MAKASSAR, TRIBUN-TIMUR.COM -- Pemerintah provinsi Sulawesi Selatan (Sulsel) melalui
Dinas Pertanian dan Tanaman Pangan Holtikultura Sulsel, terus
menggenjot mutu jeruk yang dihasilkan.
Dengan kualitas buah yang bagus, diharapkan buah jeruk asal Sulsel mampu
menembus pasar ke berbagai negara Asia dan Eropa.

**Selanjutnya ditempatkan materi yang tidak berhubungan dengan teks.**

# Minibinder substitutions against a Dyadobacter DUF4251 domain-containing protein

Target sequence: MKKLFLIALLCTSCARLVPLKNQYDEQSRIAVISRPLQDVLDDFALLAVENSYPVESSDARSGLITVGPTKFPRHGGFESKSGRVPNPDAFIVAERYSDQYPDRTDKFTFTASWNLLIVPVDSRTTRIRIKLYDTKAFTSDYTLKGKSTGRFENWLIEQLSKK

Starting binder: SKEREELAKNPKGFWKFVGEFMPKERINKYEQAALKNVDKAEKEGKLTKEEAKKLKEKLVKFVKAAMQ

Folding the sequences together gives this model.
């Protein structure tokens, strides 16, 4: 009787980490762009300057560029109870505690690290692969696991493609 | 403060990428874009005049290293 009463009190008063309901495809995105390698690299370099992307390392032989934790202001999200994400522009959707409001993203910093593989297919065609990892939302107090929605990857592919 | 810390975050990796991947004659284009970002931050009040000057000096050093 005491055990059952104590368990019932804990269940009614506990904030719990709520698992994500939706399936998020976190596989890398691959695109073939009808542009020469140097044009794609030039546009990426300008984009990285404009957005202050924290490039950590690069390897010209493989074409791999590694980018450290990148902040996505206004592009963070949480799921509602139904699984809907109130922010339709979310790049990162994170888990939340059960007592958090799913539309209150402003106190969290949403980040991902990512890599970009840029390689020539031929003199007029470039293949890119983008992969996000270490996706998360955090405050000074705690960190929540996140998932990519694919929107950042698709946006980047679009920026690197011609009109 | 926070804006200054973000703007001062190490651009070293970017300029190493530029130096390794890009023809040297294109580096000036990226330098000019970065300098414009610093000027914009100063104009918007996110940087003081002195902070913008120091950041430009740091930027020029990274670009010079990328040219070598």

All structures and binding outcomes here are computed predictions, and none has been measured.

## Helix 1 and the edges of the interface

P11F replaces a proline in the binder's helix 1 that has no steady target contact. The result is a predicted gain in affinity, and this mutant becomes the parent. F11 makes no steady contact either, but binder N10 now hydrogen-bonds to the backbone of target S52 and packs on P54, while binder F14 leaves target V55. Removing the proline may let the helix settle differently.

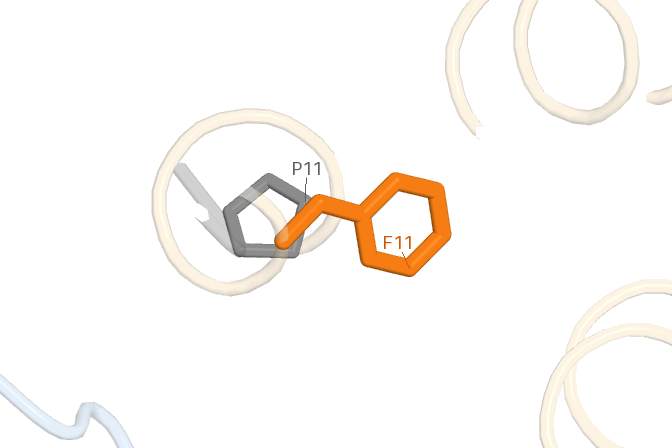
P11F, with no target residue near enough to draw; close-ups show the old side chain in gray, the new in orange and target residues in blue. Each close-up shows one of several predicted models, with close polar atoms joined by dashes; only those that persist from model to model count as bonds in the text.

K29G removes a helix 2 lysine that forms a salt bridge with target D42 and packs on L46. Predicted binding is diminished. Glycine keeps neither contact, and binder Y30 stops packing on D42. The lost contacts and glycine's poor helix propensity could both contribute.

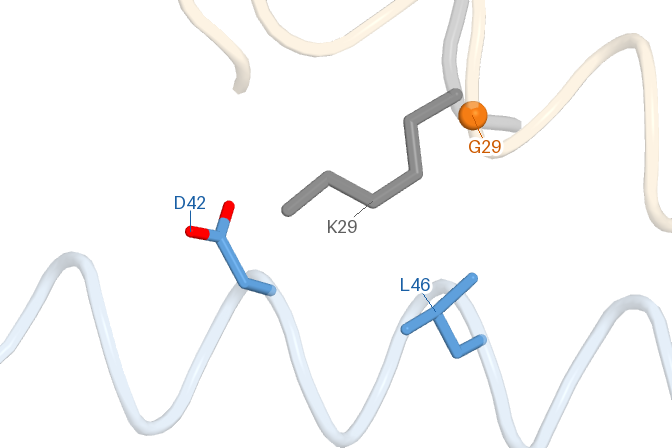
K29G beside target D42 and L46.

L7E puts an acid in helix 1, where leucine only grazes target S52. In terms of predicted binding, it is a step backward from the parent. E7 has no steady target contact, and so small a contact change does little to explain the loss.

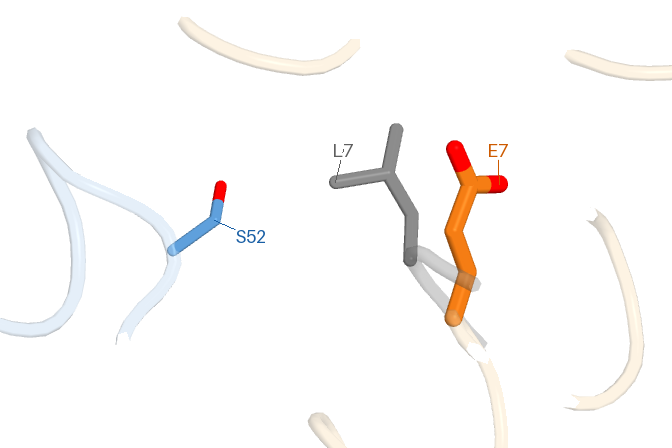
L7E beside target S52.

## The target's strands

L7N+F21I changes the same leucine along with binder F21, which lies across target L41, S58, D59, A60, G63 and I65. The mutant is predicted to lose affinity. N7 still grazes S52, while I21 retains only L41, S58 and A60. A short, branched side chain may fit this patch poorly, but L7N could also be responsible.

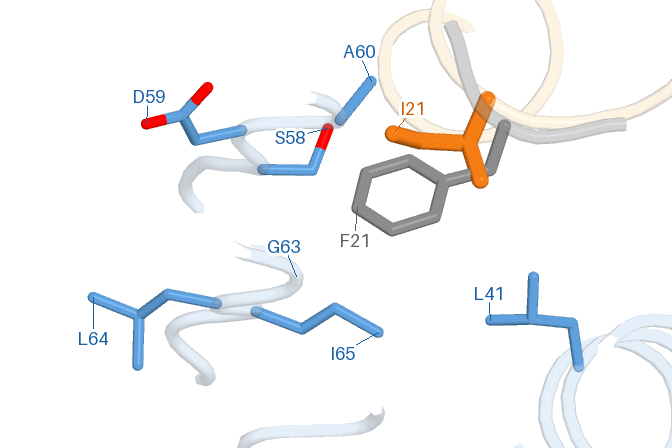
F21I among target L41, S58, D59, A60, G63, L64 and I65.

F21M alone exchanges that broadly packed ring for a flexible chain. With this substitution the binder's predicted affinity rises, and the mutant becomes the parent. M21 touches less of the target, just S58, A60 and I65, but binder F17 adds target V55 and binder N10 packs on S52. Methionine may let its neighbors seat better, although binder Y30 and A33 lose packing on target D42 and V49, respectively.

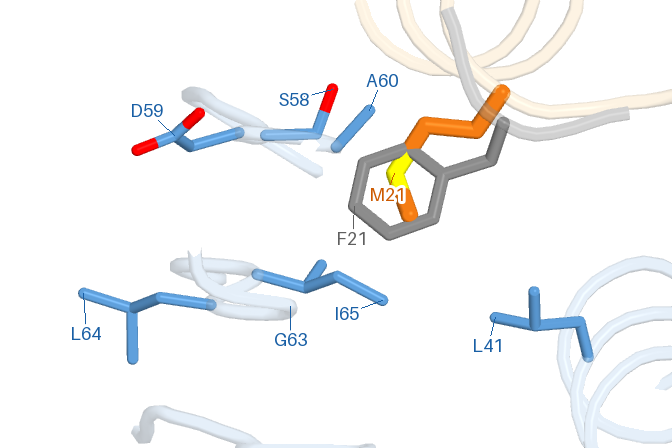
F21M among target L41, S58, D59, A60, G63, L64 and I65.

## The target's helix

Seiring dengan itu, Dinas Pertanian dan Tanaman Pangan Holtikultura akan
mengembangkan Jeruk Keprok Batu 55 yang telah diakui mutunya. Sebagai
langkah awal atau uji coba, Kabupaten Bantaeng ditunjuk sebagai daerah
basis produksi jeruk keprok batu 55.
Kepala Seksi Buah Dinas Pertanian dan Tanaman Pangan Holtikultura
Sulsel, Maryam Amiruddin, di Makassar, Senin (09/05/2011), mengatakan,
untuk uji coba di Bantaeng, pengembangan jeruk ini menyasar luas areal
tanam sebanyak delapan hektare.
Dan di 2012 mendatang, akan dilakukan perluasan pengembangan jeruk jenis
ini menjadi 50 hektare di semua areal sentra penghasil jeruk.
Dikatakan, saat ini ada sekitar 13 kabupaten yang menjadi daerah sentra
produksi jeruk di Sulsel. Daerah tersebut di antaranya, Bantaeng,
Selayar, Bulukumba, Enrekang, Bone, Soppeng, Wajo, Sinjai, Luwu, Luwu
Utara, Luwu Timur, Gowa, dan Sidrap.
Dengan adanya pengembangan ini, katanya, diharapkan, Sulsel bisa menjadi
daerah dengan produksi jeruk terbesar dengan kualitas yang unggul.
"Saat ini Sulsel masuk dalam 10 besar daerah dengan produksi jeruk
terbesar di Indonesia. Diharapkan dengan adanya pengembangan ini, akan
semakin menggenjot produksi jeruk yang berkualitas," katanya.